WHAT THE TASK REQUIRES: Could you print the stretch of lines below from the one with "Heavy A to H at position 100, overlaid" through the one with "Light S to D at position 57 and", exactly as they stand and without any pictures?
[RECORDS FOR THIS TASK Boundary: Start]
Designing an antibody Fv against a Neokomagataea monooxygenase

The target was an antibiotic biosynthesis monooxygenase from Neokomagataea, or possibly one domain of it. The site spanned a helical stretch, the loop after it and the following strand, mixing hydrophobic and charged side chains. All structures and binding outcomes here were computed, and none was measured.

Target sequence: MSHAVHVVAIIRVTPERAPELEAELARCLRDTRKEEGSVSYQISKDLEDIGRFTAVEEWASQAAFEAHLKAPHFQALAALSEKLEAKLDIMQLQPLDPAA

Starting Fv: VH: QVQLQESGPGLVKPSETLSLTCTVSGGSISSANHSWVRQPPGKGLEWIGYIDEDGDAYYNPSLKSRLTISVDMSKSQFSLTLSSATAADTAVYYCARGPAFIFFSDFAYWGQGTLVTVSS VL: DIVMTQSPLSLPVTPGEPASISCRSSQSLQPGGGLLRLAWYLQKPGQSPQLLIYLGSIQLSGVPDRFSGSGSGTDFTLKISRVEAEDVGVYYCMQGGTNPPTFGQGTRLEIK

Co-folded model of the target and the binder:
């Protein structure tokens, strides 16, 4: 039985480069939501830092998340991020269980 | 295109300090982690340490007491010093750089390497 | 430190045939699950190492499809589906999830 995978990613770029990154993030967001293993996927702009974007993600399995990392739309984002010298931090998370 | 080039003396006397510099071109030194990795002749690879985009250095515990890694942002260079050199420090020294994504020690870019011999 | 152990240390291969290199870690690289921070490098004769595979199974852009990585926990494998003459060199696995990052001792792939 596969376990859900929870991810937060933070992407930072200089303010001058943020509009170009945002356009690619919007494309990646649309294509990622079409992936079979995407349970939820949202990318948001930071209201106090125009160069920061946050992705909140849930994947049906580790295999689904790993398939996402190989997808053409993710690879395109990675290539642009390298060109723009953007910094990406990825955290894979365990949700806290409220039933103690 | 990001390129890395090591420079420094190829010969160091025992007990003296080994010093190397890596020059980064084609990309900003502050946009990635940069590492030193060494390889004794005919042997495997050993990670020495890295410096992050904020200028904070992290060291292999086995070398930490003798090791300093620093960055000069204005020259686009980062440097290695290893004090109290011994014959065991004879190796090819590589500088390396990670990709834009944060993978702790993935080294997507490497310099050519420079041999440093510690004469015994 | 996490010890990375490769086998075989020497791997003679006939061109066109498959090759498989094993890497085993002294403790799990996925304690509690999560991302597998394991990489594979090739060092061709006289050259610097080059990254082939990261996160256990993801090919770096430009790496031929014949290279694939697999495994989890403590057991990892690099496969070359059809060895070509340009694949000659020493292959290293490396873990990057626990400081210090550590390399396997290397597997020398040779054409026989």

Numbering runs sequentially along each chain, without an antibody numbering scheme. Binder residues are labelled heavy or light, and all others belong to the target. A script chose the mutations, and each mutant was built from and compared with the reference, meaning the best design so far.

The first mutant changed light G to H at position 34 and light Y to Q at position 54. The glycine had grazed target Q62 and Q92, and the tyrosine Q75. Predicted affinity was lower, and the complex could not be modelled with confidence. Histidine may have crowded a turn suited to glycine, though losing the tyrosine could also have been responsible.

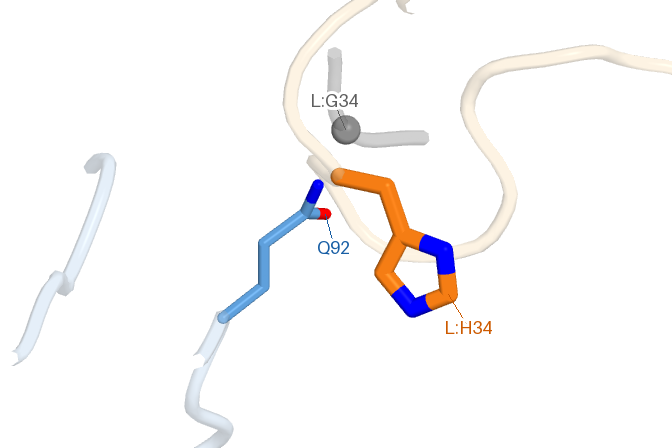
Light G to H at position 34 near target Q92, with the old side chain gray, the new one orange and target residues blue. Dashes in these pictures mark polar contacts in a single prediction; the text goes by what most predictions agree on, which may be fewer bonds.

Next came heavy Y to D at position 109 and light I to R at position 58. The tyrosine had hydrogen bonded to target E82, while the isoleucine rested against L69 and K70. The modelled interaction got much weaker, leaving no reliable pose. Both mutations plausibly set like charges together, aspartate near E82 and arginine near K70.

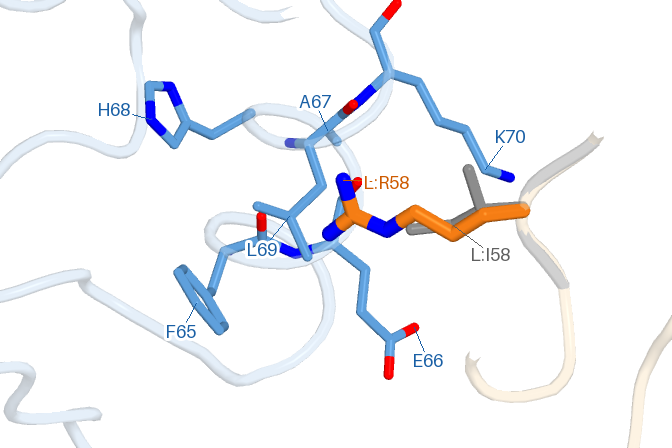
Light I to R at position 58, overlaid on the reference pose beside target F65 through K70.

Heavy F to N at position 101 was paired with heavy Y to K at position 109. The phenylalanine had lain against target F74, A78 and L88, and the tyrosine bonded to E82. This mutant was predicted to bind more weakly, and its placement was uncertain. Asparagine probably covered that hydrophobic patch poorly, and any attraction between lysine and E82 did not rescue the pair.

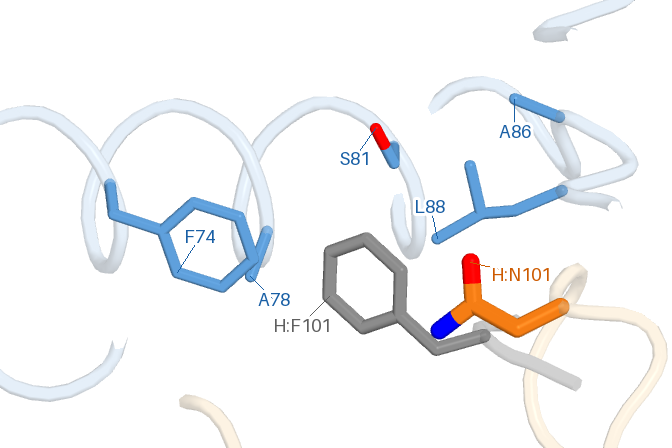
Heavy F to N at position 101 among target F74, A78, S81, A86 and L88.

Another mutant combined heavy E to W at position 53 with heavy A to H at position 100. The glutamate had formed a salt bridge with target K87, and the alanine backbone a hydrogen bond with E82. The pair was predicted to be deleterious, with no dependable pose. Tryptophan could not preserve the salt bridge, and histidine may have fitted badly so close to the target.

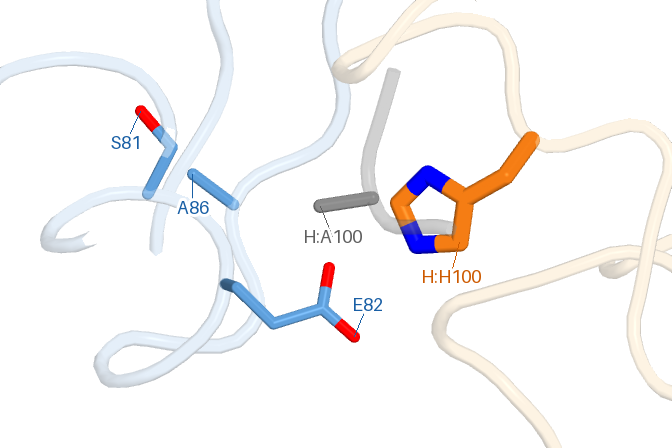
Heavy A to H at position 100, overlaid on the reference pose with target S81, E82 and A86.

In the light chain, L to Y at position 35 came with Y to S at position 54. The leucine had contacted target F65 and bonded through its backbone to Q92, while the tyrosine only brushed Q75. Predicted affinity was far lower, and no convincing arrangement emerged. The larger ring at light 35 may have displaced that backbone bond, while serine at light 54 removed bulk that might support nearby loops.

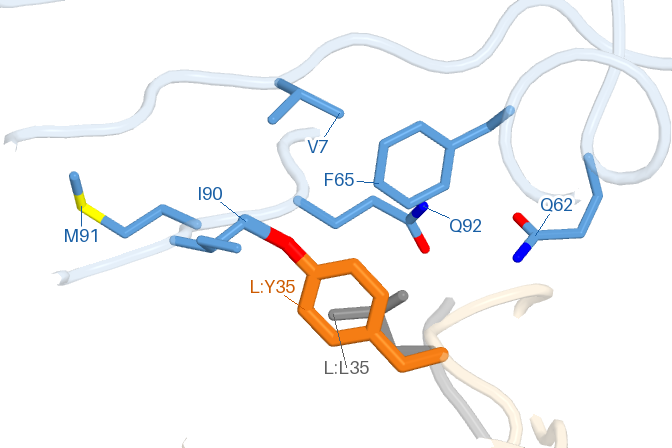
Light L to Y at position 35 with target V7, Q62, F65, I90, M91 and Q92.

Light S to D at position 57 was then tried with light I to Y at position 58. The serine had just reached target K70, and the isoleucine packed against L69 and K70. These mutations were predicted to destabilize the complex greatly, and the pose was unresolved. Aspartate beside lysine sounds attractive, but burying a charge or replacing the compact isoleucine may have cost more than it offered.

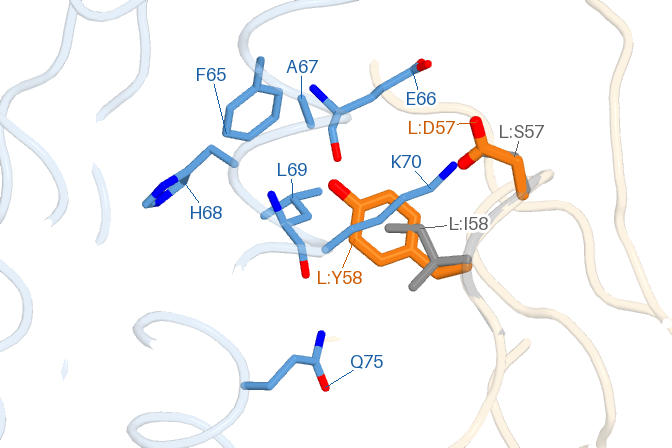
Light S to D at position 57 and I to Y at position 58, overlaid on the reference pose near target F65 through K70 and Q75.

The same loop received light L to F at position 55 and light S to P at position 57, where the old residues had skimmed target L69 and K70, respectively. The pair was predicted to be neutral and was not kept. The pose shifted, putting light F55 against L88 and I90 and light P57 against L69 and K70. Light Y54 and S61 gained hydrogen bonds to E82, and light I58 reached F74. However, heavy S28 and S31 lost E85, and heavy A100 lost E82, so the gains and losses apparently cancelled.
[RECORDS FOR THIS TASK Boundary: End]
PROBLEM SOLUTION:
Heavy A to H at position 100, overlaid on the reference pose with target S81, E82 and A86.

In the light chain, L to Y at position 35 came with Y to S at position 54. The leucine had contacted target F65 and bonded through its backbone to Q92, while the tyrosine only brushed Q75. Predicted affinity was far lower, and no convincing arrangement emerged. The larger ring at light 35 may have displaced that backbone bond, while serine at light 54 removed bulk that might support nearby loops.

Light L to Y at position 35 with target V7, Q62, F65, I90, M91 and Q92.

Light S to D at position 57 was then tried with light I to Y at position 58. The serine had just reached target K70, and the isoleucine packed against L69 and K70. These mutations were predicted to destabilize the complex greatly, and the pose was unresolved. Aspartate beside lysine sounds attractive, but burying a charge or replacing the compact isoleucine may have cost more than it offered.

Light S to D at position 57 and I to Y at position 58, overlaid on the reference pose near target F65 through K70 and Q75.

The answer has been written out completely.